Ideas that generally want to coerce green behavior are not likely to get support. A flier suggesting that Pilgrims clean up as they walk? I hope there is a recycle bin nearby for those fliers so they don't land on the ground...;)
 

Trude

Active Member
Camino(s) past & future
Camino Francais 2013 Finnestere, Muxia 2013, 2017
Norte 2014, Francais, 2015, 2016, VDLP 2017
#22
Hm I think more bins for litter would be good. But don’t only blame the pilgrims, it could also be locals. Just look at the rest of the world and see how people throw waste all over 😢😢
Especially in that section it may not be pilgrims. I know I would never litter anywhere in the world, I was horrified in Cuba when a public bus I was on, pulled over stopped, opened the door and threw a plastic bottle and a pizza box out the door and then carried on as if it was normal. Maybe to him and others it is.
 
Camino(s) past & future
Francés ('14/'15)
St Olav/Francés ('16)
Baztanés/Francés ('17)
Ingles ('18)
#23
Maybe to him and others it is
Some of us live in a sanitized cultural bubble where littering is considered wrong. The rest of the world (and vastly more people) does not.

A friend of mine was walking in a park in Singapore with a third friend, who was from Myanmar (where there is no such thing as 'littering;' it's just what people do.). As they were waking along, the Burmese friend casually dropped a wrapper on the ground as he ate his snack...it's normal, right? Hee hee. Of course NOT in Singapore. Ever. :eek: There was quite a scramble to remove the evidence of the crime PDQ before he got arrested.:cool:

There are vastly more places that are not like Singapore than are.
People from most places are probably shocked at us and wonder what all the fuss is about.;)
 

Oravasaari

Active Member
Camino(s) past & future
2015 SJpdP to Fistera, 2016 Leon to Fistera, 2017 CF-Salvadore-Primitivo, 2018 CF run/walk
#24
On the CF the very high volume of walkers also means that quite a lot of accidental "spillages" happen - lost water bottles, tissues and food wrappers from side pockets (I almost always find a 20€ note on the path on my caminos too!). It is bound to happen when people are foraging through side pockets on the move etc.

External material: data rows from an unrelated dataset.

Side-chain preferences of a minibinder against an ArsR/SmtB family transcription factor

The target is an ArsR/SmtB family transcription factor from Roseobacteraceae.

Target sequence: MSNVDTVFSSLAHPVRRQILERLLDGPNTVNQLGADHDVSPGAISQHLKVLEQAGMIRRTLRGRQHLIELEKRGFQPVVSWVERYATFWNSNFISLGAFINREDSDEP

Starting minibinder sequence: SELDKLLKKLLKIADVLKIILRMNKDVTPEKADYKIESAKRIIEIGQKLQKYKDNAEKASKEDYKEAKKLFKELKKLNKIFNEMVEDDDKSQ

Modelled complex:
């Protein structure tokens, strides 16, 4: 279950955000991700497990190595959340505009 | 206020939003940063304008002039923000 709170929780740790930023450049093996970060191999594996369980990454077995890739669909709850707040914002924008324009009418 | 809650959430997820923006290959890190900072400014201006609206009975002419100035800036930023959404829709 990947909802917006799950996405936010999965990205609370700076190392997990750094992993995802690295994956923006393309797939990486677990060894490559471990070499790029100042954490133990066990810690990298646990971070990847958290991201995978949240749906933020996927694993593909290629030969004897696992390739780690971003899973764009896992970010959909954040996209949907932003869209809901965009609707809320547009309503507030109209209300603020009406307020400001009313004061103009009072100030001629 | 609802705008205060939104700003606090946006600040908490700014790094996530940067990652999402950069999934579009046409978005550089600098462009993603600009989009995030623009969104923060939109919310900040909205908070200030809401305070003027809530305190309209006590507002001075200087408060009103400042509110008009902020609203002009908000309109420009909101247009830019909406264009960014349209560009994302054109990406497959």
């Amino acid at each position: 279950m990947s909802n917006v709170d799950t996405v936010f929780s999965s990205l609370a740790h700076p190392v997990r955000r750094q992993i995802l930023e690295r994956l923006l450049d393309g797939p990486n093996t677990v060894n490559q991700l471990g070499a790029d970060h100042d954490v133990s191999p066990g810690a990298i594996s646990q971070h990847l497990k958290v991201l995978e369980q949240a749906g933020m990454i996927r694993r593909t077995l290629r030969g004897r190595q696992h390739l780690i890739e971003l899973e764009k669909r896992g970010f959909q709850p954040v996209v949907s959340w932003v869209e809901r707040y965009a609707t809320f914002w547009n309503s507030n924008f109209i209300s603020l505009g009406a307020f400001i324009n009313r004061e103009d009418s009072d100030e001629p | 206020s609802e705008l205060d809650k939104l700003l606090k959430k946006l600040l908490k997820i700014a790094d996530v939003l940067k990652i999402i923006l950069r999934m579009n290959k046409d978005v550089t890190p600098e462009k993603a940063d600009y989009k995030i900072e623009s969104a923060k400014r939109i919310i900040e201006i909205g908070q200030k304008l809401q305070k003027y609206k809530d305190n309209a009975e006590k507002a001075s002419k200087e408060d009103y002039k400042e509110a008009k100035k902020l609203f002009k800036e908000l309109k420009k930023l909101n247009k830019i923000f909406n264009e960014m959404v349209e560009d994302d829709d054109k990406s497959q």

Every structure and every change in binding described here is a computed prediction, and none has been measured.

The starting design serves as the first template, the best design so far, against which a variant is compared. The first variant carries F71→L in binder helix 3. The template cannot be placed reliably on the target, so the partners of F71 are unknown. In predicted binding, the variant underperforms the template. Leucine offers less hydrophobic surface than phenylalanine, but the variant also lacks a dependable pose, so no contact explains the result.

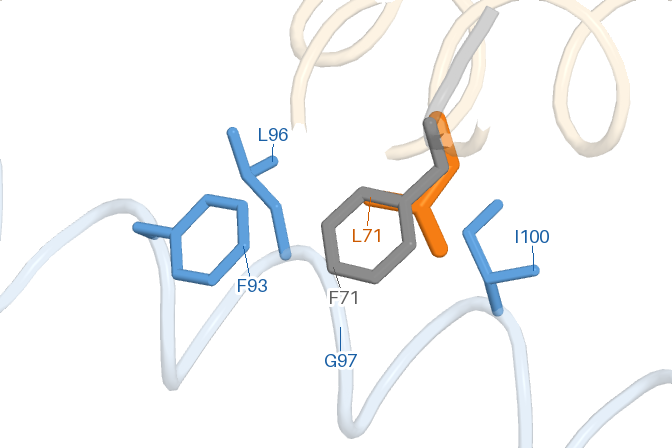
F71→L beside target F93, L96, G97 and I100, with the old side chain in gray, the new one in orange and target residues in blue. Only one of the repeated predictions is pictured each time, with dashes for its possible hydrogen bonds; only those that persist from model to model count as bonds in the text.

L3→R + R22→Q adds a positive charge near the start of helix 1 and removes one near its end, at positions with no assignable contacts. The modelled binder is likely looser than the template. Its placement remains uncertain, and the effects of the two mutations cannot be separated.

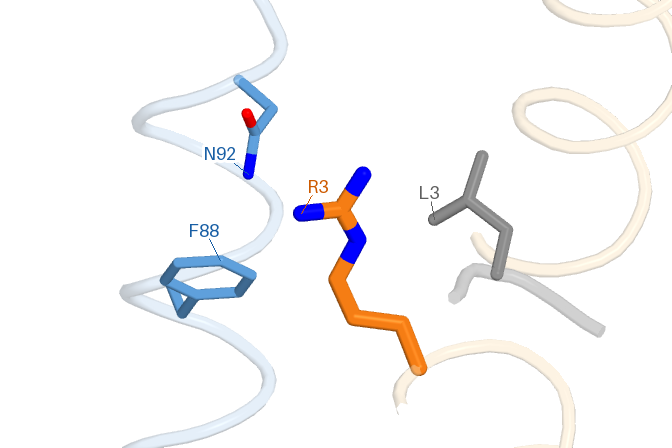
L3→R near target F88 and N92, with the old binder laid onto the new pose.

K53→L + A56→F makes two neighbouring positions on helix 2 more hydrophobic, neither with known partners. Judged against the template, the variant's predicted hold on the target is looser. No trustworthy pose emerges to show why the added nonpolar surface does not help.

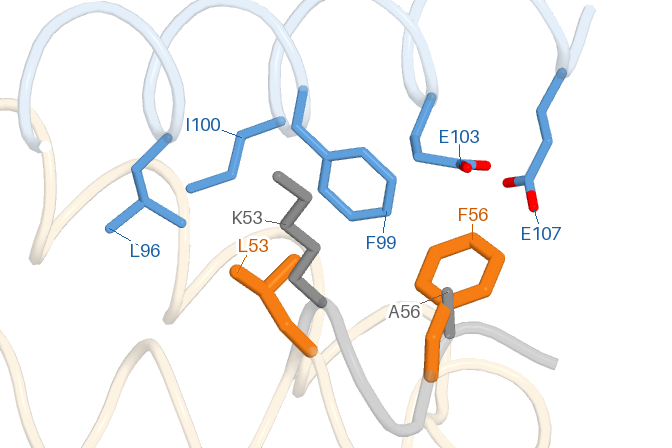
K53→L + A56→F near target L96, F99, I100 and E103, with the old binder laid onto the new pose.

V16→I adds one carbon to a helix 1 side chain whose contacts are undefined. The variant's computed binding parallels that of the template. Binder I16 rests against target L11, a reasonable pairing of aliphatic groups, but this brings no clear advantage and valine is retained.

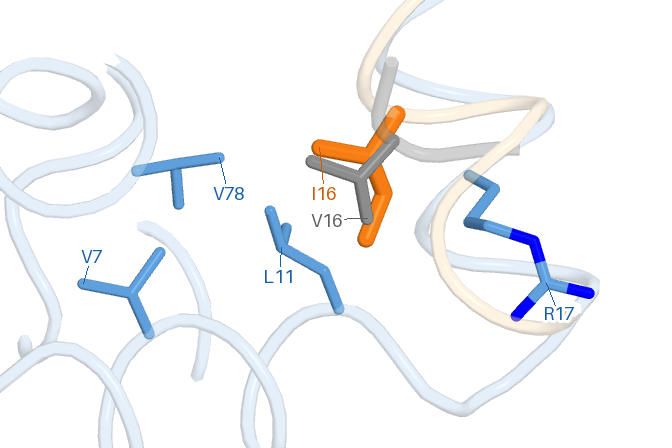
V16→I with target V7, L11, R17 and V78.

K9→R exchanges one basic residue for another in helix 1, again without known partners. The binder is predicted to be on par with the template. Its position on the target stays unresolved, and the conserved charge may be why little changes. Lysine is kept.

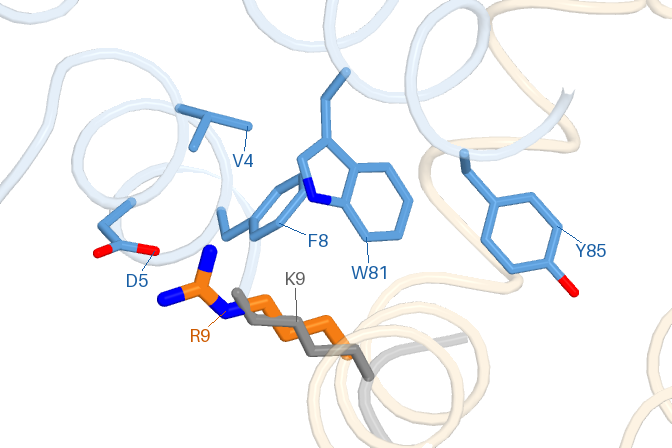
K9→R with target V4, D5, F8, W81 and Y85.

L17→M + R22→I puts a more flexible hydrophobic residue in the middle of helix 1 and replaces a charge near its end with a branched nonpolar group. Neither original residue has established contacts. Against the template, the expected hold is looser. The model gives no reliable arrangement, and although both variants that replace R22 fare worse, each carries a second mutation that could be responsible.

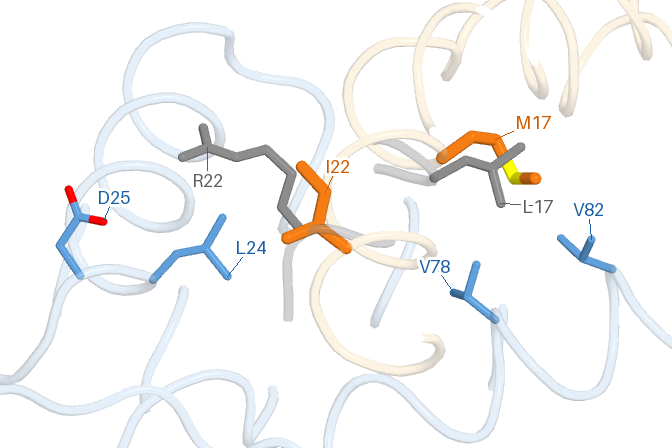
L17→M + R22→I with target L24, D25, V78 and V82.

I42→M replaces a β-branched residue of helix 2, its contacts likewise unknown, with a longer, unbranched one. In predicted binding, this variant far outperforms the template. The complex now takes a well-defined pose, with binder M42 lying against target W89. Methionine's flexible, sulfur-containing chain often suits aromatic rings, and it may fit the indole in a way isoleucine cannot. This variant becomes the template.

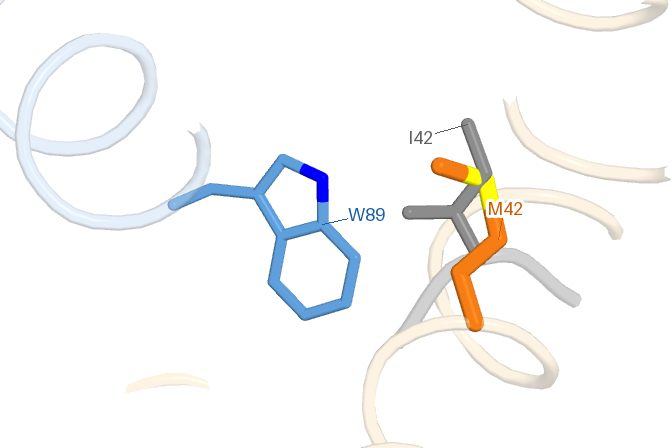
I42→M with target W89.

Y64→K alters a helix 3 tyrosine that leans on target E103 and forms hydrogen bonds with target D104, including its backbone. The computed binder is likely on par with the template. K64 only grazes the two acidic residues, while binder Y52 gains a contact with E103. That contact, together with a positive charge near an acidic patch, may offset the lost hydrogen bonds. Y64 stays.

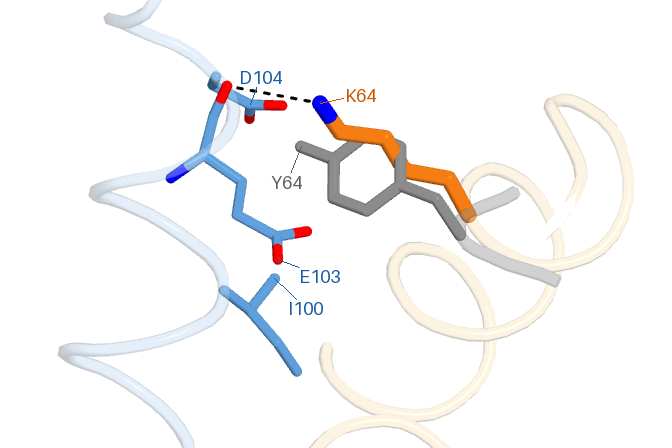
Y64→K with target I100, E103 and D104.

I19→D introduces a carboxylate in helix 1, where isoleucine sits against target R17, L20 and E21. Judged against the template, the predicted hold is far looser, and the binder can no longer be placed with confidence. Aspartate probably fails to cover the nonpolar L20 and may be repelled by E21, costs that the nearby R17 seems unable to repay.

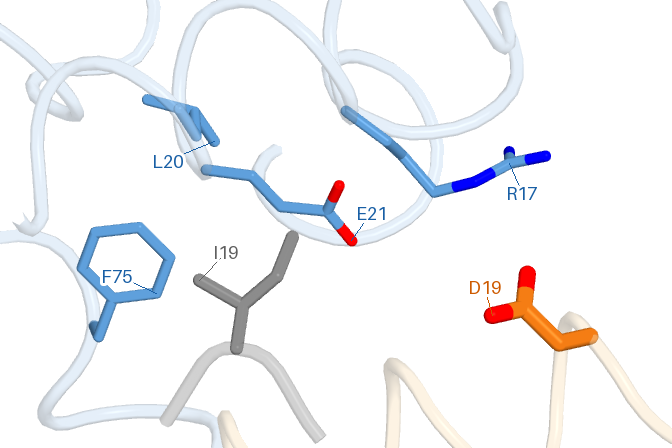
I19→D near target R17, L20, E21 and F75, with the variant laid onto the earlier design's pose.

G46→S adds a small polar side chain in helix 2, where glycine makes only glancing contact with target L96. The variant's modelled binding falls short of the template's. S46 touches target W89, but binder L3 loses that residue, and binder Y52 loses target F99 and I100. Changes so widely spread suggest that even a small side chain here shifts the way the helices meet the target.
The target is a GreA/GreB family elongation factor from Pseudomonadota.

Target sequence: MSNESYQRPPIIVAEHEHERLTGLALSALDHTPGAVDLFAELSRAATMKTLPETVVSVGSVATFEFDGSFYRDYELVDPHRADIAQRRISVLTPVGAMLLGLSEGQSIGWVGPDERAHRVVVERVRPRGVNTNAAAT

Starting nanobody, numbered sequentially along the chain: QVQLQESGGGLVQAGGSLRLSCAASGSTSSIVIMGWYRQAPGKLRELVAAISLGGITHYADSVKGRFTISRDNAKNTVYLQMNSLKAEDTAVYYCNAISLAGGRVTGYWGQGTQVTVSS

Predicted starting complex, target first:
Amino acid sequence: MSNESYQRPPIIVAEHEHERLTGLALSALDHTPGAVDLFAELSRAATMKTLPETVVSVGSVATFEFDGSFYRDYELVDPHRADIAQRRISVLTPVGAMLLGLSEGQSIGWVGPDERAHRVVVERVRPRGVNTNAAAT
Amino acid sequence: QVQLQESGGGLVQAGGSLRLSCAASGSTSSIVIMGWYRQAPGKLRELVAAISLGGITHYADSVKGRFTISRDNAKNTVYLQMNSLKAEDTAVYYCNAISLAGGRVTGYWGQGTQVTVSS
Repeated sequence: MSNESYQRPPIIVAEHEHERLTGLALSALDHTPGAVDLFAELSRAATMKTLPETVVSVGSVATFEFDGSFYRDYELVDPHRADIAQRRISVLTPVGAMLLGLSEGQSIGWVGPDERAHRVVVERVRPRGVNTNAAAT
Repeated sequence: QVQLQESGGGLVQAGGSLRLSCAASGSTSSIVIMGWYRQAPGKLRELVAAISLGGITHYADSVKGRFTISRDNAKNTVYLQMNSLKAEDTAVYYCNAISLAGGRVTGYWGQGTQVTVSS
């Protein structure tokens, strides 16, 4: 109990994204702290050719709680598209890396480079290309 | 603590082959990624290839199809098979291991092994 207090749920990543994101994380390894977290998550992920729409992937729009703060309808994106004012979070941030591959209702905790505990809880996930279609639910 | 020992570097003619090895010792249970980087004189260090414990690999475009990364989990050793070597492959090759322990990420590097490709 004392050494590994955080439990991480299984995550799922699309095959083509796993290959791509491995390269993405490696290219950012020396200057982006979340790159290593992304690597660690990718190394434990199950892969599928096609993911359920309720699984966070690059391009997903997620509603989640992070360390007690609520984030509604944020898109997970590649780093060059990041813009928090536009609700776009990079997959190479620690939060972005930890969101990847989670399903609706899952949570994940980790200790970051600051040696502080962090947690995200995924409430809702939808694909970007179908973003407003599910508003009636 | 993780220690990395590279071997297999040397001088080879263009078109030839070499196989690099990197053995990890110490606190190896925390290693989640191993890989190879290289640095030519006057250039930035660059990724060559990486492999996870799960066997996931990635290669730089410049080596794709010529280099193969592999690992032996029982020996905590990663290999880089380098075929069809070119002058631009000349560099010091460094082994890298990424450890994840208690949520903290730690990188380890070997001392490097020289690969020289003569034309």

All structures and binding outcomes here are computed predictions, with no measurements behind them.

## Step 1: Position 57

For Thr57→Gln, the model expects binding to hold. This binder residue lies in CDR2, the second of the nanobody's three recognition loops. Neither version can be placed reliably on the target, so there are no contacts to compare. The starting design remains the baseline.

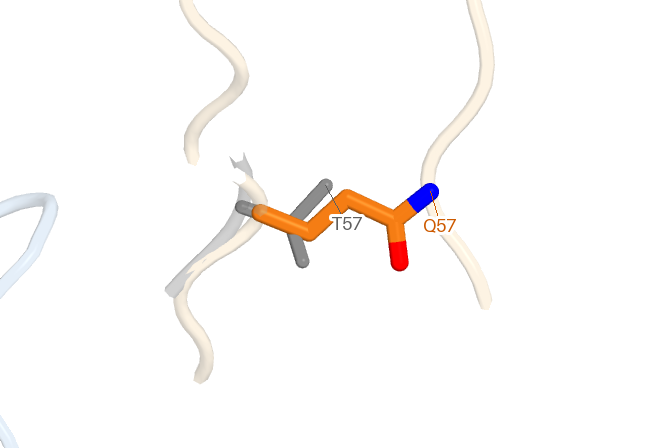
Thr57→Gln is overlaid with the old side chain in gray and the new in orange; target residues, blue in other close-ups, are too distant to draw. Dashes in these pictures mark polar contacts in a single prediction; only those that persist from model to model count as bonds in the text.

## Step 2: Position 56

I've never seen anyone deliberately throw/drop litter/rubbish/trash.
 

falcon269

no commercial interests
Camino(s) past & future
yes
#26
lost water bottles, tissues and food wrappers from side pockets
I think we can put blame directly on cyclists for the discarded large water bottles! I have never seen a walker with bottles of that size. Maybe they "bounce" off the bicycles! ;)
 

Trude

Active Member
Camino(s) past & future
Camino Francais 2013 Finnestere, Muxia 2013, 2017
Norte 2014, Francais, 2015, 2016, VDLP 2017
#27
I don't think I would be likely to see anyone dropping their toilet tissue.
One or two good rains and the toilet tissue is disintegrated, unfortunately we are humans and have to go. It’s also one of the best ways of knowing you are not lost.
 
Camino(s) past & future
Many, various, and continuing.
#28
One or two good rains and the toilet tissue is disintegrated, unfortunately we are humans and have to go. It’s also one of the best ways of knowing you are not lost.
Nope. Those tissues are still there WEEKS later, tattered and uglier than ever. You can "go" without leaving a bright white flag behind you.
I've been picking up litter on the camino for 12 years now. Trends emerge. It used to be cigarette packets and soda cans. Then it became plastic bottles. Now, in the last 4 or 5 years, it's tissues by the thousand, left by people who tell themselves it's OK, the rain will wash it all away.
Nope.
Don't leave ANYTHING behind you that doesn't belong in nature.
And not just on the Camino.
 
Camino(s) past & future
Francés ('14/'15)
St Olav/Francés ('16)
Baztanés/Francés ('17)
Ingles ('18)
#29
One or two good rains and the toilet tissue is disintegrated, unfortunately we are humans and have to go.
I invite you to try this in a private corner of your back yard and see just how long it takes.;)
After that you might be less likely to leave it on the Camino for countless others to enjoy.
Pack it out in a zip-lock bag and dispose of it where trash should go - in the bin at the edge of the next village.